Unmet needs are officially unseen: Councils claim there’s no unmet need. None is documented. The ADASS survey says the only needs not met are for people awaiting their assessment. The Statutory Guidance to the Care Act assumes all needs are met. It makes no mention of unmet need following the assessment.
Inequality between councils - the postcode lottery: Different councils spend widely different amounts on social care per person. Wealthier councils, with fewer people in need, can raise more in taxes and thus spend more per person, creating large inequalities. The Local Government Association (LGA) found up to a 70% difference in spending per person between the highest and lowest-spending councils. (This is actually an understatement as the LGA excludes councils at either end of the spectrum. If all councils are included, the difference is near 100%).
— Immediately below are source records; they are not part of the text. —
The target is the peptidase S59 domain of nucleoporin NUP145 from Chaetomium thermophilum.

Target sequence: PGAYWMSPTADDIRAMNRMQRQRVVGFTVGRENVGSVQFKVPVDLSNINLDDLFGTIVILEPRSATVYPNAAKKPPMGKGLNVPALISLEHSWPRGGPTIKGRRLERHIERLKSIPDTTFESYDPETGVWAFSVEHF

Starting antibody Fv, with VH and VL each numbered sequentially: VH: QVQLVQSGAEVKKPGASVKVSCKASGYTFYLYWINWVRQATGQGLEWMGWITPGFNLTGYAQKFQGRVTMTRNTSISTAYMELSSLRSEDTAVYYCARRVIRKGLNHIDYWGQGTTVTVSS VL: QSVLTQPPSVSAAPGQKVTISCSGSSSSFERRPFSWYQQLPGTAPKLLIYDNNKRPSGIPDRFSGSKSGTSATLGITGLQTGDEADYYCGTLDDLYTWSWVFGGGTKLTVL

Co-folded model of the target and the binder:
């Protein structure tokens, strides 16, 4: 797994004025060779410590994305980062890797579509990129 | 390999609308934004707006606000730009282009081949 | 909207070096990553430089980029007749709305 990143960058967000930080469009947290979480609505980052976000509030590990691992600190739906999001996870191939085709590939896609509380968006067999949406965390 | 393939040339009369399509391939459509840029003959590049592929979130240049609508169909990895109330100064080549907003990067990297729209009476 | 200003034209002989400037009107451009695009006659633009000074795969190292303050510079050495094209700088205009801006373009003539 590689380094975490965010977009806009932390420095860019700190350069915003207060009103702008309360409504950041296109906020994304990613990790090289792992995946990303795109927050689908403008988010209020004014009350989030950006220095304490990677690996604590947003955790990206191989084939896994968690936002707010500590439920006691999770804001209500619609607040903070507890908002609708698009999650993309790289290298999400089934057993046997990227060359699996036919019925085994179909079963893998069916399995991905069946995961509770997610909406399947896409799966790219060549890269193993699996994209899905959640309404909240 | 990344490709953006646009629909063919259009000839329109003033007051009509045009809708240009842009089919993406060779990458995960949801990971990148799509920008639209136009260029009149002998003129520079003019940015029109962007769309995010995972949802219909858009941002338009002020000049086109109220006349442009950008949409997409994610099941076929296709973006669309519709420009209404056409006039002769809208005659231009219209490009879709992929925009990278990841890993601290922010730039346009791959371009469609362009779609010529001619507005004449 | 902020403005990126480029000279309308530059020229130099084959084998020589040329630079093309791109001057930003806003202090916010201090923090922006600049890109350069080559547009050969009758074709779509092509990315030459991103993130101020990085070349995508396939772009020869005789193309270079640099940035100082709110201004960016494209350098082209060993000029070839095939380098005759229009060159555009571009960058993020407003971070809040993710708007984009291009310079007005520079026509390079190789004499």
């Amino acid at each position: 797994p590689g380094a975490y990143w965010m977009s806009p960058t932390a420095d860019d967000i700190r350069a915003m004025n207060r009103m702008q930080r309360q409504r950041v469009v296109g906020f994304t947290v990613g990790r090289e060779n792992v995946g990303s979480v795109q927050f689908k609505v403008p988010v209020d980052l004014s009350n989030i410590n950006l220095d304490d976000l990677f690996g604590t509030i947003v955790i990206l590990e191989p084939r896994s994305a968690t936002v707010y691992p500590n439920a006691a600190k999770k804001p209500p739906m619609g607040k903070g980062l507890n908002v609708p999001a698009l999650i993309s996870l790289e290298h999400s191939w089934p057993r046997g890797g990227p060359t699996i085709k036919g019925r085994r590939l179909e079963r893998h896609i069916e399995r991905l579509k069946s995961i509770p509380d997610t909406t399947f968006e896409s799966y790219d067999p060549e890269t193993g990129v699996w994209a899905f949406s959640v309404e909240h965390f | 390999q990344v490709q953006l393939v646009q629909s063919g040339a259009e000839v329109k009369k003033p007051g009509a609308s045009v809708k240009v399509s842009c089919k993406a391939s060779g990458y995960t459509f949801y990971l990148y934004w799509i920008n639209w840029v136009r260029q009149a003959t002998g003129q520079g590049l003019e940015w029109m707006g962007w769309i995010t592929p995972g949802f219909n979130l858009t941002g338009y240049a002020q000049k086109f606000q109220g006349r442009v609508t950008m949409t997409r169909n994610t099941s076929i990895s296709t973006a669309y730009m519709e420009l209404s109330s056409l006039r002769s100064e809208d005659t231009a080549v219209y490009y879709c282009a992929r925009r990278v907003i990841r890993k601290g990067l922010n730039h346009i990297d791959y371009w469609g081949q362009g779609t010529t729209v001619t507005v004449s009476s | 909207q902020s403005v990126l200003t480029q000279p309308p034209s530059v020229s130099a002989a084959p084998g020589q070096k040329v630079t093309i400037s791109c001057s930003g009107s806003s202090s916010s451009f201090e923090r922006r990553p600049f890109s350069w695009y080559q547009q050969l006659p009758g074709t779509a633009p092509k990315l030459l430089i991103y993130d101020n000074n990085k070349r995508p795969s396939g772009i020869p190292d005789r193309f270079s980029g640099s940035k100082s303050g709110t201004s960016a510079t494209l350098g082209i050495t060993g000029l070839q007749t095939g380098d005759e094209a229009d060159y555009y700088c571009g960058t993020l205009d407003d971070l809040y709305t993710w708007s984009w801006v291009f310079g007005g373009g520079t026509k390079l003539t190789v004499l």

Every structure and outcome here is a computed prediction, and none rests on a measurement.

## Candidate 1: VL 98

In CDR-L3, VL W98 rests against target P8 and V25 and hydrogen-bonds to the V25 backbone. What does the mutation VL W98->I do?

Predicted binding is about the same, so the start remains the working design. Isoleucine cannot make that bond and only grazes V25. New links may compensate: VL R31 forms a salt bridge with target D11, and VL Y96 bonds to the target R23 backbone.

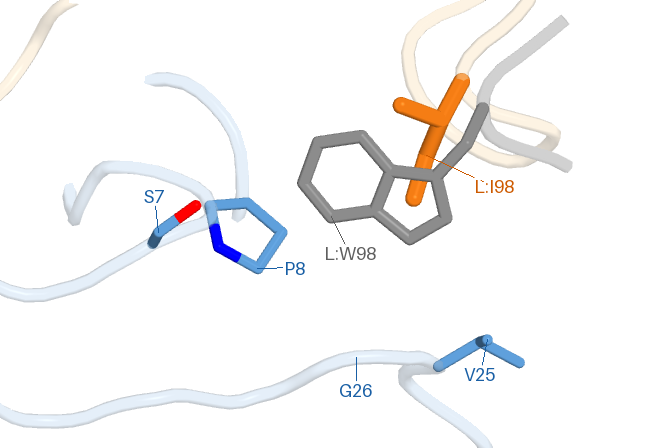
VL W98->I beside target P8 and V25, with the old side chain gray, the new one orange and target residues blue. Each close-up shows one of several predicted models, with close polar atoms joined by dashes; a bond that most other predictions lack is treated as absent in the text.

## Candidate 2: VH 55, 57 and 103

Hidden unmet needs: Non-governmental organisations know there are many unmet needs in social care, but these remain unmeasured and unaddressed. Think tanks try to estimate the scope of these needs, but since they accept the "planned economy" myth, their projections are based on the assumption that the existing spend is doing what it should. This mistake means their estimates cannot be accurate. They have never impacted political funding decisions
A new approach: Making social care a working planned economy
Our campaign proposes that social care should indeed be planned, but in a way that truly responds to people’s needs. It must be flipped around so that needs determine budgets, not budgets define needs:
Identifying needs first: Instead of fitting needs to a set budget, all needs would be identified and documented, no matter the resources available at the time.
Funding follows need: This approach would allow for the gap between actual needs and available resources to be clearly seen, which could inform future budgets and help ensure resources match real, documented demand.
This would actually make the focus on wellbeing achievable according to the 2014 Care Act. But it has never been delivered. Our dossier will set out how the statutory guidance to the Act is responsible for a system that can never hope to achieve the funding it needs.